Robert, however, would not be fetched. He looked up at her with a great reproach on her entrance, for as invariably happened on the rare occasions when the tremendousness of what she had to say seemed to her to justify interrupting, he thought he had just arrived within reach, after an infinite patient stalking, of the coy, illusive heart of the problem.
"Mr. Ingram's here," she said breathlessly.
He gazed at her over his spectacles.
"In the parlour," said Ingeborg. "He's come to tea. Isn't it wonderful? He's going to paint—"
"Who is here, Ingeborg?"
"Mr. Ingram. Edward Ingram. Come and talk to him while I get tea."
She had even forgotten to shut the door in her excitement, and a puff of wind from the open window picked up Herr Dremmel's papers and blew them into confusion.
He endeavoured to catch them, and requested her in a tone of controlled irritation to shut the door.
"Oh, how dreadful of me!" she said, hastily doing it, but with gaiety.
"I do not know," then said Herr Dremmel, mastering his annoyance, "Mr. Ingram."

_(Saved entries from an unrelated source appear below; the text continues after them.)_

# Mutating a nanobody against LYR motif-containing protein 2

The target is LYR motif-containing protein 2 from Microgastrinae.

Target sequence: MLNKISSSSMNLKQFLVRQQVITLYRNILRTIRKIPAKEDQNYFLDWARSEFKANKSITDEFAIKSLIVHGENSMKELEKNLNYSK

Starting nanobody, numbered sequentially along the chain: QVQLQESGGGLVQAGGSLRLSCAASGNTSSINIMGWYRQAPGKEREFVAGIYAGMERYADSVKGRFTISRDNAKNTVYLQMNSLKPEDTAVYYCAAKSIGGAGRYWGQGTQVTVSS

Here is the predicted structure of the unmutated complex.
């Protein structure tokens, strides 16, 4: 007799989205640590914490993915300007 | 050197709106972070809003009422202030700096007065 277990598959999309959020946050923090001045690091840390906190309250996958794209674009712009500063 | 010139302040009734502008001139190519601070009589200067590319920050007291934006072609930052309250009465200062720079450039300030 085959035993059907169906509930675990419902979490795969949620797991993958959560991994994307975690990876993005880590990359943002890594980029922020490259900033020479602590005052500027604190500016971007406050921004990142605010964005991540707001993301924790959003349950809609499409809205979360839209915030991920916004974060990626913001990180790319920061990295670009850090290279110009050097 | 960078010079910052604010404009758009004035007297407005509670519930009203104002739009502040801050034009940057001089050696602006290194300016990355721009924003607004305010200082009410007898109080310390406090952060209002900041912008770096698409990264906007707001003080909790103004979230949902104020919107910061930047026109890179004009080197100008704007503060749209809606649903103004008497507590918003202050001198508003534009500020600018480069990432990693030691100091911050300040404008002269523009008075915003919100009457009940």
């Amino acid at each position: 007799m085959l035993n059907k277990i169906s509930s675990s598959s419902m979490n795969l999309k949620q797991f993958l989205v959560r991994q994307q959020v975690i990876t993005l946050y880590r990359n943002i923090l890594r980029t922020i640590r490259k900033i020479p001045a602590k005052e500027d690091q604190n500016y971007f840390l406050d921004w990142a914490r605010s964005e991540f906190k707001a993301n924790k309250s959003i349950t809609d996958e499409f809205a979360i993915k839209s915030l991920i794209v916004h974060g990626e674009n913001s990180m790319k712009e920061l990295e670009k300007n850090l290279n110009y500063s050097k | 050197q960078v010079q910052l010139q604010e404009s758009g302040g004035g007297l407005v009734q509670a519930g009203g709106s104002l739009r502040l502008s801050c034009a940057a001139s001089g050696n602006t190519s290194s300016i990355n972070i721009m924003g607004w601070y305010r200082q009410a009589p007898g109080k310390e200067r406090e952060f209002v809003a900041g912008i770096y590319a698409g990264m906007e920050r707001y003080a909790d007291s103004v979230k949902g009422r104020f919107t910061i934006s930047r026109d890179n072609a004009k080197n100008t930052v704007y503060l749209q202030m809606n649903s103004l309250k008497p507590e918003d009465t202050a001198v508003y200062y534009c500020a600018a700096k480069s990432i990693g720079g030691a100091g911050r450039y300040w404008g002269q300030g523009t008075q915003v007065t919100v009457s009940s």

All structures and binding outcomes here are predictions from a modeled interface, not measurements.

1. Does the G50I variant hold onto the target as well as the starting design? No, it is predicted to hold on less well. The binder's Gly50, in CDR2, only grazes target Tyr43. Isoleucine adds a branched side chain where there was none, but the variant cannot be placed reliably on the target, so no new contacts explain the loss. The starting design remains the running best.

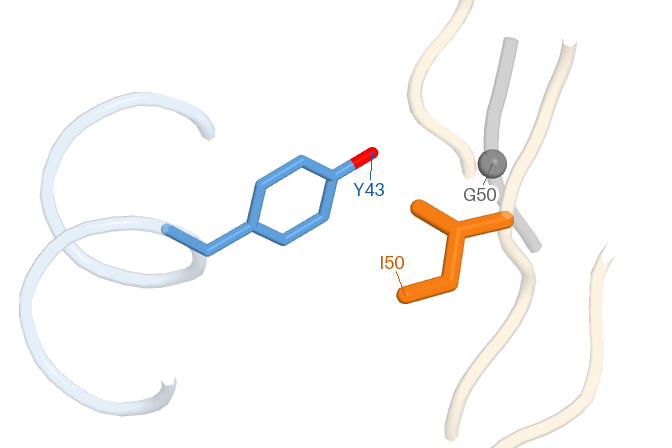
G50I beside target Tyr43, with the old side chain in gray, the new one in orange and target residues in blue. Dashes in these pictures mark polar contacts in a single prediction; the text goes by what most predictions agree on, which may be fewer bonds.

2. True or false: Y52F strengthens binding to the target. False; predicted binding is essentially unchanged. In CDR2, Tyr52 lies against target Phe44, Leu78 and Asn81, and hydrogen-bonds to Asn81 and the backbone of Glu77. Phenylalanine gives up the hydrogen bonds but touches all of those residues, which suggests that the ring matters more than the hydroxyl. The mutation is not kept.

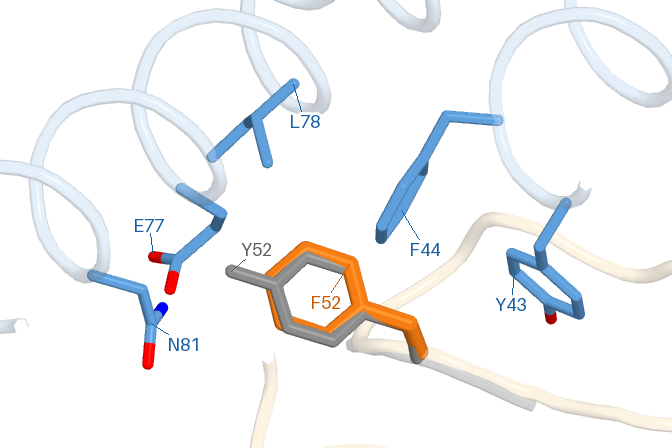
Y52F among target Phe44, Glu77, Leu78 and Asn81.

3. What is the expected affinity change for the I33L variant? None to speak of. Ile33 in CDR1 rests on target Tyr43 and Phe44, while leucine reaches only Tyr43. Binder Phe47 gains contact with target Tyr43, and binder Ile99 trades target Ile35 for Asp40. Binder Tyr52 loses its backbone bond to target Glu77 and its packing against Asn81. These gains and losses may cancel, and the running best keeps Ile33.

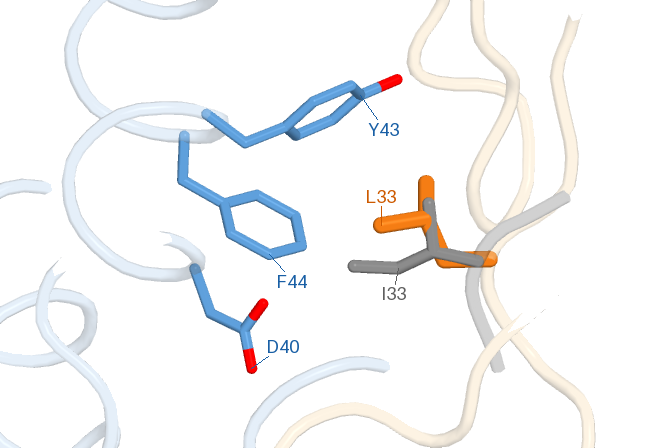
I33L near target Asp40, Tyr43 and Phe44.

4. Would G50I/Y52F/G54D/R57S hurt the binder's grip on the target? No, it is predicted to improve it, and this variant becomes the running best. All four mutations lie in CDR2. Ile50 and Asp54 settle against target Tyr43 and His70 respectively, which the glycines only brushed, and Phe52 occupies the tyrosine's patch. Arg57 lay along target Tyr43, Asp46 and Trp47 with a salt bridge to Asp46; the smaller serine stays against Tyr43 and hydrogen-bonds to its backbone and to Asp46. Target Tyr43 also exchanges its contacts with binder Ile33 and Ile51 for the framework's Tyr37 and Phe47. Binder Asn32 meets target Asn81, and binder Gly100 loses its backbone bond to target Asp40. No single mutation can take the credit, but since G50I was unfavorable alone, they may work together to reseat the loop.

"Rut, Robert, it's the Mr. Ingram. Edward Ingram. The greatest artist there is now. The great portrait painter. Berlin has—"
"Is he a connection of your family's, Ingeborg?"
"No, but he painted Ju—"
"Then it is not necessary for me to interrupt my afternoon on his behalf."
And Herr Dremmel bent his head over his papers again.
"But, Robert, he's great—he's very great—"
Herr Dremmel, with a wetted thumb, diligently rearranged his pages.
"But—why, I told him you'd love to see him. What am I to say to him if you don't come?"
Herr Dremmel, his eye caught by a sentence he had written, was reading with a deep enormous appetite.
"Tea," said Ingeborg desperately. "There's tea. You always do come to tea. It'll be ready in a minute."
He looked up at her, gathering her into his consciousness again. "Tea?" he said.
But even as he said it his thoughts fell off to his problem, and without removing his eyes from hers he began carefully to consider a new aspect of it that in that instant had occurred to him.
There was nothing for it but to go away. So she went.